What I'm trying to do is a variation of this paper:
(1) convert DNA sequences to one-hot encoding vectors; ✓
(2) use a 1 dimensional convolutional neural network; ✓
(3) with max pooling; ✓
(4) send the output to a bidirectional RNN; ⓧ
(5) classify the input;
I cannot figure out how to get the shapes to match up on the Bidirectional RNN. I can't even get an ordinary RNN to work at this stage. How can I restructure the incoming layers to work with a Bidirectional RNN?
Note:
The original code came from https://github.com/uci-cbcl/DanQ/blob/master/DanQ_train.py but I simplified the output layer to just do binary classification. This processed was described (kind of) in https://github.com/fchollet/keras/issues/3322 but I cannot get it to work with the updated keras. The original code (and the 2nd link) work on a very large dataset so I am generating some fake data to illustrate the concept.
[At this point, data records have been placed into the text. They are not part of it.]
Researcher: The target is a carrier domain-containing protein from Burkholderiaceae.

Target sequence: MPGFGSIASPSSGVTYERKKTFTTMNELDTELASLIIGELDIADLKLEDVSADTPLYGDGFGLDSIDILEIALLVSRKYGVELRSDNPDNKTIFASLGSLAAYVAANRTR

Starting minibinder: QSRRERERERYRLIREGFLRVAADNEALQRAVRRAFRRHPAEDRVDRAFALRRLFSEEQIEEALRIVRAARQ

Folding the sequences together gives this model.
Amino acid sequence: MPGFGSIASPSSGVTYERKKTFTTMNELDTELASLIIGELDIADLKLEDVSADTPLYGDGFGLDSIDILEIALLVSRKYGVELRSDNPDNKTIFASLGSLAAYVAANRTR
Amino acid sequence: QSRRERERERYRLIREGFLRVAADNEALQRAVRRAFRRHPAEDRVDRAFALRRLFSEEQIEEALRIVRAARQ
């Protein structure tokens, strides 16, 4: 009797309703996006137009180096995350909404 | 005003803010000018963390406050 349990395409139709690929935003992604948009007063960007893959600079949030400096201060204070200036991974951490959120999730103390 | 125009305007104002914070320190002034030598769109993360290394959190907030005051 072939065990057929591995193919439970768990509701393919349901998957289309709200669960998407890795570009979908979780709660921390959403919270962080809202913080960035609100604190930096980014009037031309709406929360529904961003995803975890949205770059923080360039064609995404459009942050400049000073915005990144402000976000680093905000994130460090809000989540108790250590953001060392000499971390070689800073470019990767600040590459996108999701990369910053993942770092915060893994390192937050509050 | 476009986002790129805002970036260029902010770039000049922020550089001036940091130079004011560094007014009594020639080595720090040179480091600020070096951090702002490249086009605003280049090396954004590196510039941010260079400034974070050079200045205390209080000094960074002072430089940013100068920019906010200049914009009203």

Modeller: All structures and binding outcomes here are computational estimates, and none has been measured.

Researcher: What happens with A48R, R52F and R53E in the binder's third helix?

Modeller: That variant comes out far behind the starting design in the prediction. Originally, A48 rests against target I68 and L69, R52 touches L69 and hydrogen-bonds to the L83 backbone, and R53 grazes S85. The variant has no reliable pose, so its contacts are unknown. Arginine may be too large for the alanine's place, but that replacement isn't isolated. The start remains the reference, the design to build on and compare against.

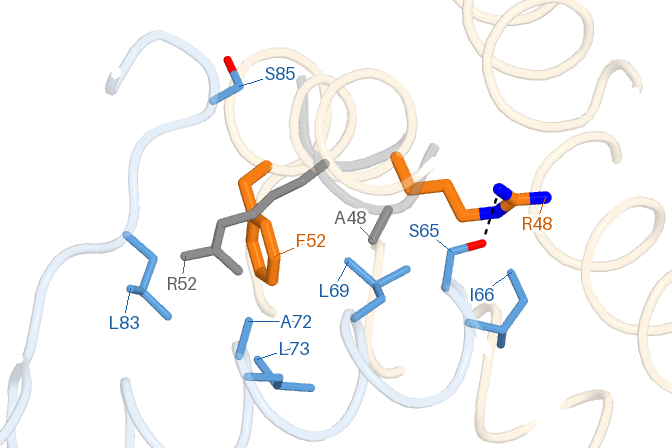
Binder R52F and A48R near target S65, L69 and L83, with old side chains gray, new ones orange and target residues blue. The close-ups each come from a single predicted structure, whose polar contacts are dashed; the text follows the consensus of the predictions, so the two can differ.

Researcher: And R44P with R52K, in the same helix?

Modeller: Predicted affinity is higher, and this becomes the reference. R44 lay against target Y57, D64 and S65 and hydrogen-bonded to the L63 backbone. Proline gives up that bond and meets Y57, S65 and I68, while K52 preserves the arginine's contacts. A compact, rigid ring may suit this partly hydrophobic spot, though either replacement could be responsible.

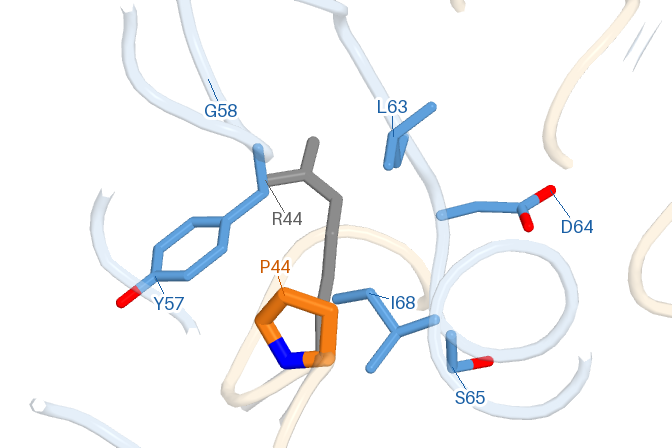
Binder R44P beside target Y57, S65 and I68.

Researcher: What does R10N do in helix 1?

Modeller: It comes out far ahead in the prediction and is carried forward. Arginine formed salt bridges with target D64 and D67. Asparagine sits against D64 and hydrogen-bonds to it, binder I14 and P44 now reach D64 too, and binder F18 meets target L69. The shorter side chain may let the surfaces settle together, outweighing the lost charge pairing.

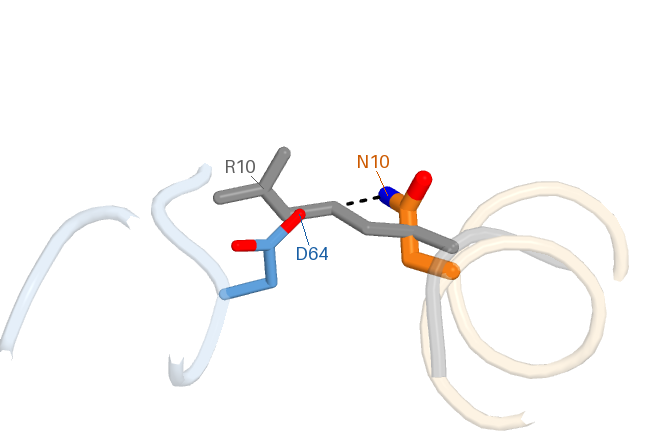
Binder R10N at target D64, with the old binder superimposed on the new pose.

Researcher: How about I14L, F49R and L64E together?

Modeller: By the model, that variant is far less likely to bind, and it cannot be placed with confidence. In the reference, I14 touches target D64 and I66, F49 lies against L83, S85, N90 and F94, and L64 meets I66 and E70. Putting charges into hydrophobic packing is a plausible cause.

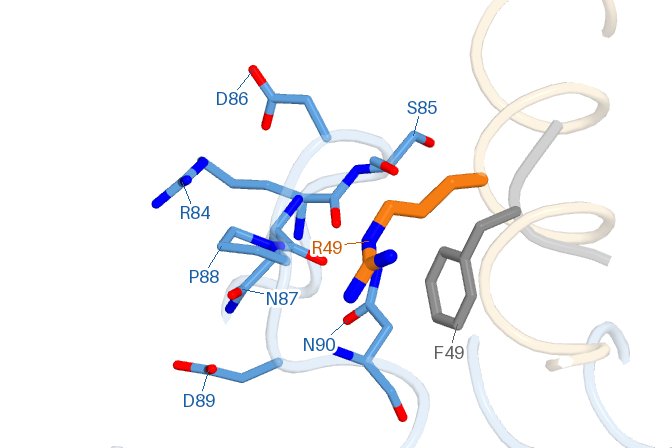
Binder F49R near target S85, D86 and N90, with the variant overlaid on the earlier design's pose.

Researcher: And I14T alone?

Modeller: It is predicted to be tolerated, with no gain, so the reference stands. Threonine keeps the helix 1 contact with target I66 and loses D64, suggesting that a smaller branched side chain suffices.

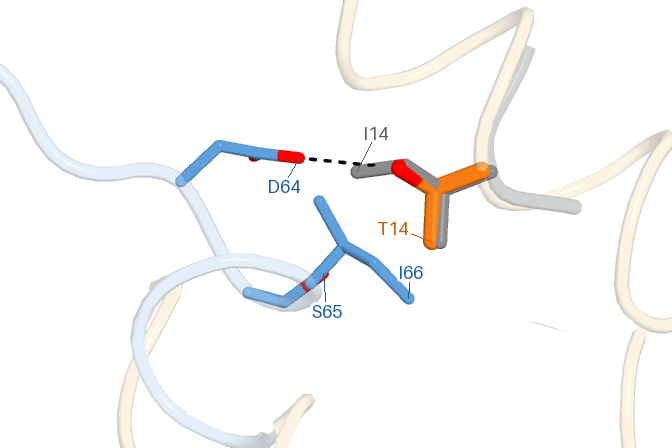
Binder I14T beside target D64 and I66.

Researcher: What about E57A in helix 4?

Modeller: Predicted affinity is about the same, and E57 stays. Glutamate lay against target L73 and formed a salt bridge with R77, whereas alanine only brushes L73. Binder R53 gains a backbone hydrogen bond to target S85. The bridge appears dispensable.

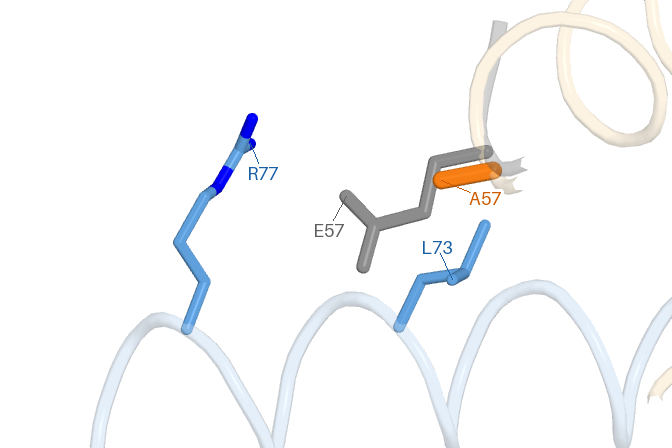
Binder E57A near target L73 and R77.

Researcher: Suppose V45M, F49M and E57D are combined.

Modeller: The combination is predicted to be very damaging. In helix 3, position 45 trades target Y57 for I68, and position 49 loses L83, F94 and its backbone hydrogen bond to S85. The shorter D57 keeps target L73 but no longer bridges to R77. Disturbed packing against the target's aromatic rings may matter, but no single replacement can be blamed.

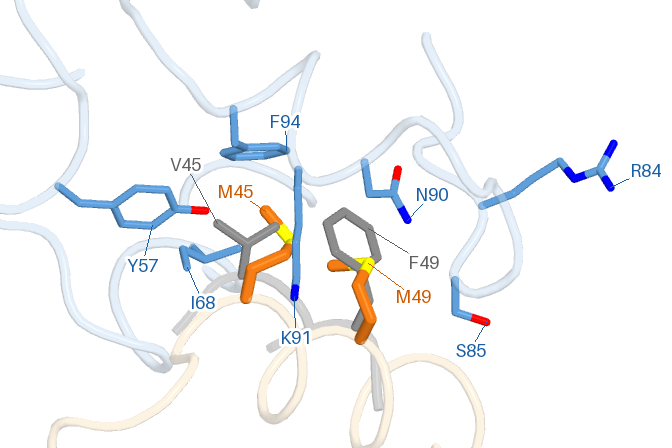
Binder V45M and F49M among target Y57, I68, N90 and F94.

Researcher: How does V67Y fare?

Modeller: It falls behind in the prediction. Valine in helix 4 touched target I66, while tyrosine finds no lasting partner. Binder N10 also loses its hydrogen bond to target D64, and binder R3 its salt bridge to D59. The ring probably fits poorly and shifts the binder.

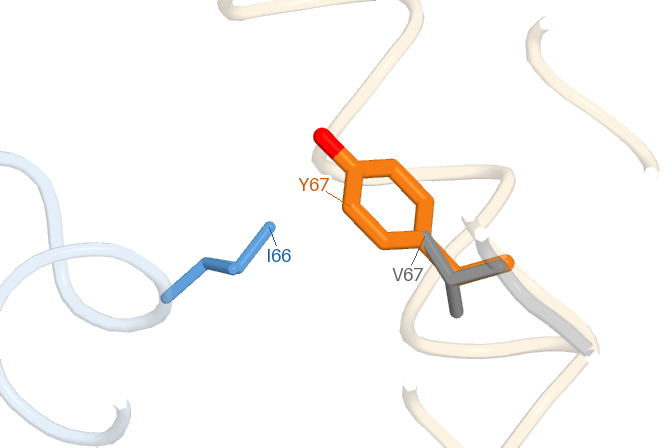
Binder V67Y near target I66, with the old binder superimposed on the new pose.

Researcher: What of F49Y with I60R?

They are also using an older version of keras where key functionality changes have been made since then.
# Imports
import tensorflow as tf
import numpy as np
from tensorflow.python.keras._impl.keras.layers.core import *
from tensorflow.python.keras._impl.keras.layers import Conv1D, MaxPooling1D, SimpleRNN, Bidirectional, Input
from tensorflow.python.keras._impl.keras.models import Model, Sequential
# Set up TensorFlow backend
K = tf.keras.backend
K.set_session(tf.Session())
np.random.seed(0) # For keras?
# Constants
NUMBER_OF_POSITIONS = 40
NUMBER_OF_CLASSES = 2
NUMBER_OF_SAMPLES_IN_EACH_CLASS = 25
# Generate sequences
https://pastebin.com/GvfLQte2
# Build model
# ===========
# Input Layer
input_layer = Input(shape=(NUMBER_OF_POSITIONS,4))
# Hidden Layers
y = Conv1D(100, 10, strides=1, activation="relu", )(input_layer)
y = MaxPooling1D(pool_size=5, strides=5)(y)
y = Flatten()(y)
y = Bidirectional(SimpleRNN(100, return_sequences = True, activation="tanh", ))(y)
y = Flatten()(y)
y = Dense(100, activation='relu')(y)
# Output layer
output_layer = Dense(NUMBER_OF_CLASSES, activation="softmax")(y)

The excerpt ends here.